- **Assignment**: Your copy should start at the line with "## Design 1: Leu33Ile + Tyr105His" and end at the line with "## Design 2: Ser50Lys + Tyr59His" in the data below. Transcribe only those lines, exactly, pictures excluded.
◇ ◇ ◇
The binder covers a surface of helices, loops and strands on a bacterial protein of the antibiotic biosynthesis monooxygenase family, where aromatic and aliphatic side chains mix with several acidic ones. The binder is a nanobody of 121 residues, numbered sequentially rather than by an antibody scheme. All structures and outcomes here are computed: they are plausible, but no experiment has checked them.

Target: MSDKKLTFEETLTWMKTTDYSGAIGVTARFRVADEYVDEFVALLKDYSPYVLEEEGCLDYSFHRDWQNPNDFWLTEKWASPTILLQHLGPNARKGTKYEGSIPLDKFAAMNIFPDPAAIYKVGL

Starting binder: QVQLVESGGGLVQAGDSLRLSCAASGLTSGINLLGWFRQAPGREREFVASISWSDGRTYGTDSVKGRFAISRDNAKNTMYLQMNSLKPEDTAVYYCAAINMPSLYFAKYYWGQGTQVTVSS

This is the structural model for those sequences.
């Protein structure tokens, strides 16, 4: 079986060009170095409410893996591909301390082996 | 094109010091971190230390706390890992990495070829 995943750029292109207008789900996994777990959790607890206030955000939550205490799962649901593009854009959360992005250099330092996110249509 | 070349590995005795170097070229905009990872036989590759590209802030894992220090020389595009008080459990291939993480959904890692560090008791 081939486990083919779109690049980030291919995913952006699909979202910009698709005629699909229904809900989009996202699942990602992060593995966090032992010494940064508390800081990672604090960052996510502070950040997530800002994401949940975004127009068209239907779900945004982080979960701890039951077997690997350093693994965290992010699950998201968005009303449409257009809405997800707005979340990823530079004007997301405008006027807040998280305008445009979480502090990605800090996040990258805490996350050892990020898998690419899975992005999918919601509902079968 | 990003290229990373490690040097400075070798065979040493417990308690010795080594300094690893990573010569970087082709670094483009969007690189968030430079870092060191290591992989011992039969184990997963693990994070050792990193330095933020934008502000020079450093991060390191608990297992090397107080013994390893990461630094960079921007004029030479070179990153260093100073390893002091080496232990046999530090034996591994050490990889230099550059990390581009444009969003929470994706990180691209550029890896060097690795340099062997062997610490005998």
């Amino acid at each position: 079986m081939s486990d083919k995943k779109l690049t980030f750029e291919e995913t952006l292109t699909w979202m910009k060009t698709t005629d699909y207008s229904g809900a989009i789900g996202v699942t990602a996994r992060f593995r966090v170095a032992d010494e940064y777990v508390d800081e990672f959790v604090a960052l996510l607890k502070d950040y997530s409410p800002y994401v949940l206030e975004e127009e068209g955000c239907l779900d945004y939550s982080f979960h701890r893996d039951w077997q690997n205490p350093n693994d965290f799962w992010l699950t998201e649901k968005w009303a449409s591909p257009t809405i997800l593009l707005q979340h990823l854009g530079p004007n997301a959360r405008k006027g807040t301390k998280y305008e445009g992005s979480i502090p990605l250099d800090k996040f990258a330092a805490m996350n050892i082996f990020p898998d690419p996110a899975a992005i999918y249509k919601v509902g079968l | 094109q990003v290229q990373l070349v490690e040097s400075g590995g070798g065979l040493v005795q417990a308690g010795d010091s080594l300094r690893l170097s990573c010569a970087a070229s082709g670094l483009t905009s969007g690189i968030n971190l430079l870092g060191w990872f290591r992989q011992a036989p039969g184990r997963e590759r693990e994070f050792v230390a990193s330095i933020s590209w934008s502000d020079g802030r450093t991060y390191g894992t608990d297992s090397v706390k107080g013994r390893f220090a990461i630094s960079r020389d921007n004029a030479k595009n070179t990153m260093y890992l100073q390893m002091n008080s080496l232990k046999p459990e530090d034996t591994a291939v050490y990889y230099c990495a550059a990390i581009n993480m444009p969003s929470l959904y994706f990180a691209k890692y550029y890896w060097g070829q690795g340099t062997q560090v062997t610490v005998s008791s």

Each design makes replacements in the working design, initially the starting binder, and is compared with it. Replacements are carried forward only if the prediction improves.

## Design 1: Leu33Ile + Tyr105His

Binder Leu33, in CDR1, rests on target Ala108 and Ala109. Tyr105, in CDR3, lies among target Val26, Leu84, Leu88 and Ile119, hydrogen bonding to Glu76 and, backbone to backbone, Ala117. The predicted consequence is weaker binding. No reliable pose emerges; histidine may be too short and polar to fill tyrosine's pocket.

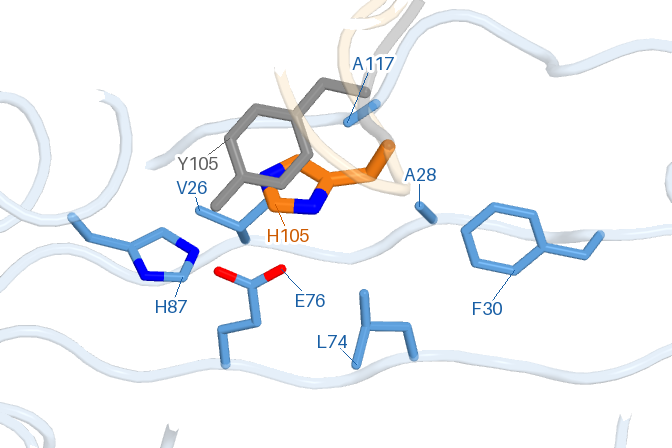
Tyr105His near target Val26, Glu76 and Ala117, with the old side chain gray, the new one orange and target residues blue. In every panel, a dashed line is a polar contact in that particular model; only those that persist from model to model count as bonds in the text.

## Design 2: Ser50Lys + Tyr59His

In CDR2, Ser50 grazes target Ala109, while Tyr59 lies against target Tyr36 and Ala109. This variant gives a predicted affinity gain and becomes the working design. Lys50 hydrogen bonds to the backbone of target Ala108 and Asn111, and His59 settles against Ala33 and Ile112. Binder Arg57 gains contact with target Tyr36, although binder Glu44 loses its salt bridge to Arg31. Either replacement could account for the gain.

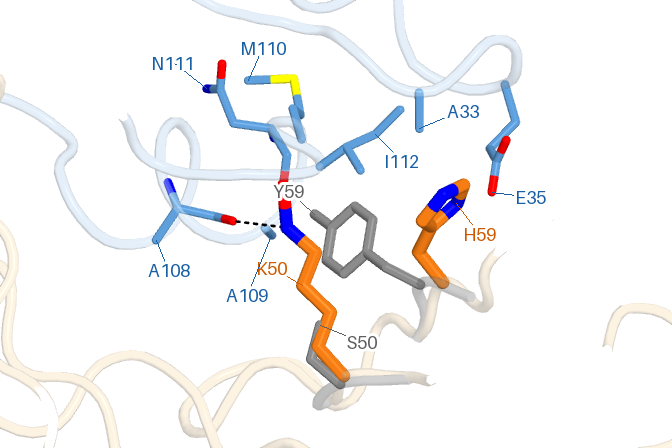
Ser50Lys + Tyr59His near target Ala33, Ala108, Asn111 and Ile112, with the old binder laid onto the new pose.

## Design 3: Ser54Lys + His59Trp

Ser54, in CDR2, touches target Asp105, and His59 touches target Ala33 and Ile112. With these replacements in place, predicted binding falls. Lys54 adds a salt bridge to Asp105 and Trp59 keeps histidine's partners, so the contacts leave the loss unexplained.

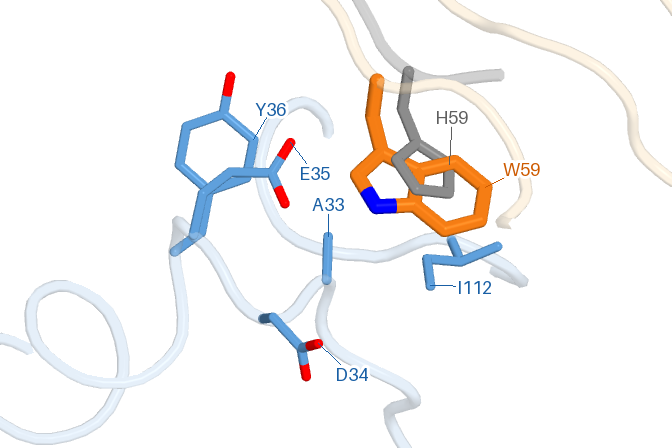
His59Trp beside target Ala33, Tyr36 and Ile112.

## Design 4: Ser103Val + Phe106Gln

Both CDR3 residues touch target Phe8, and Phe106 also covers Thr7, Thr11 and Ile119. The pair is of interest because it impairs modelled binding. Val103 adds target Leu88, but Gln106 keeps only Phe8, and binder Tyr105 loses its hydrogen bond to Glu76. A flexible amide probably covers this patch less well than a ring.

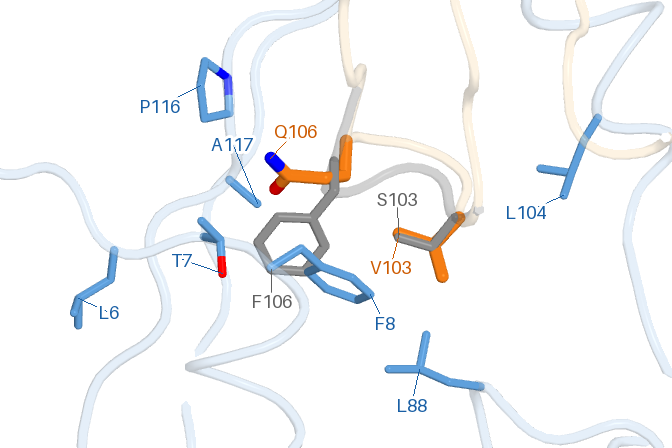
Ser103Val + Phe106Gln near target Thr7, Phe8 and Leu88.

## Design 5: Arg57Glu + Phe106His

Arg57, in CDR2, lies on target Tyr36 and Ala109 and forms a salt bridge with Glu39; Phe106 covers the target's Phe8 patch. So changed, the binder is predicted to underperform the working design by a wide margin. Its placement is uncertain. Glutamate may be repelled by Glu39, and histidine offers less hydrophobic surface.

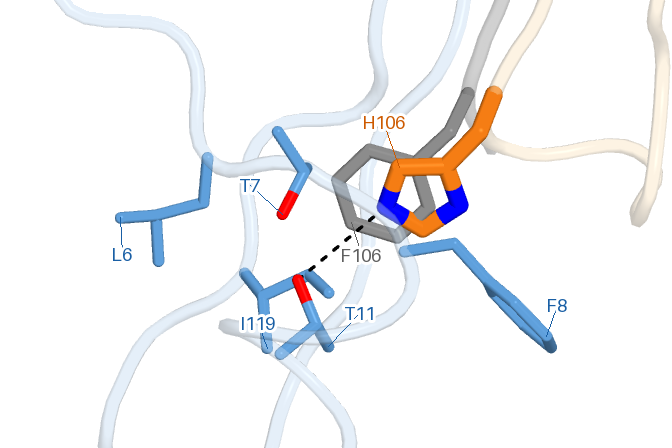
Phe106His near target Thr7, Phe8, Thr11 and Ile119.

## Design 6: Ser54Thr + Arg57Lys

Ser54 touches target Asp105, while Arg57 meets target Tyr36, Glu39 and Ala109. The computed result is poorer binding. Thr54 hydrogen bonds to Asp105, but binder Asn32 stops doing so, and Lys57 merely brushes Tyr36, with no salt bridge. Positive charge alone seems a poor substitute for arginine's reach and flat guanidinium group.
◇ ◇ ◇
- **Result of this exercise**:
## Design 1: Leu33Ile + Tyr105His

Binder Leu33, in CDR1, rests on target Ala108 and Ala109. Tyr105, in CDR3, lies among target Val26, Leu84, Leu88 and Ile119, hydrogen bonding to Glu76 and, backbone to backbone, Ala117. The predicted consequence is weaker binding. No reliable pose emerges; histidine may be too short and polar to fill tyrosine's pocket.

Tyr105His near target Val26, Glu76 and Ala117, with the old side chain gray, the new one orange and target residues blue. In every panel, a dashed line is a polar contact in that particular model; only those that persist from model to model count as bonds in the text.

## Design 2: Ser50Lys + Tyr59His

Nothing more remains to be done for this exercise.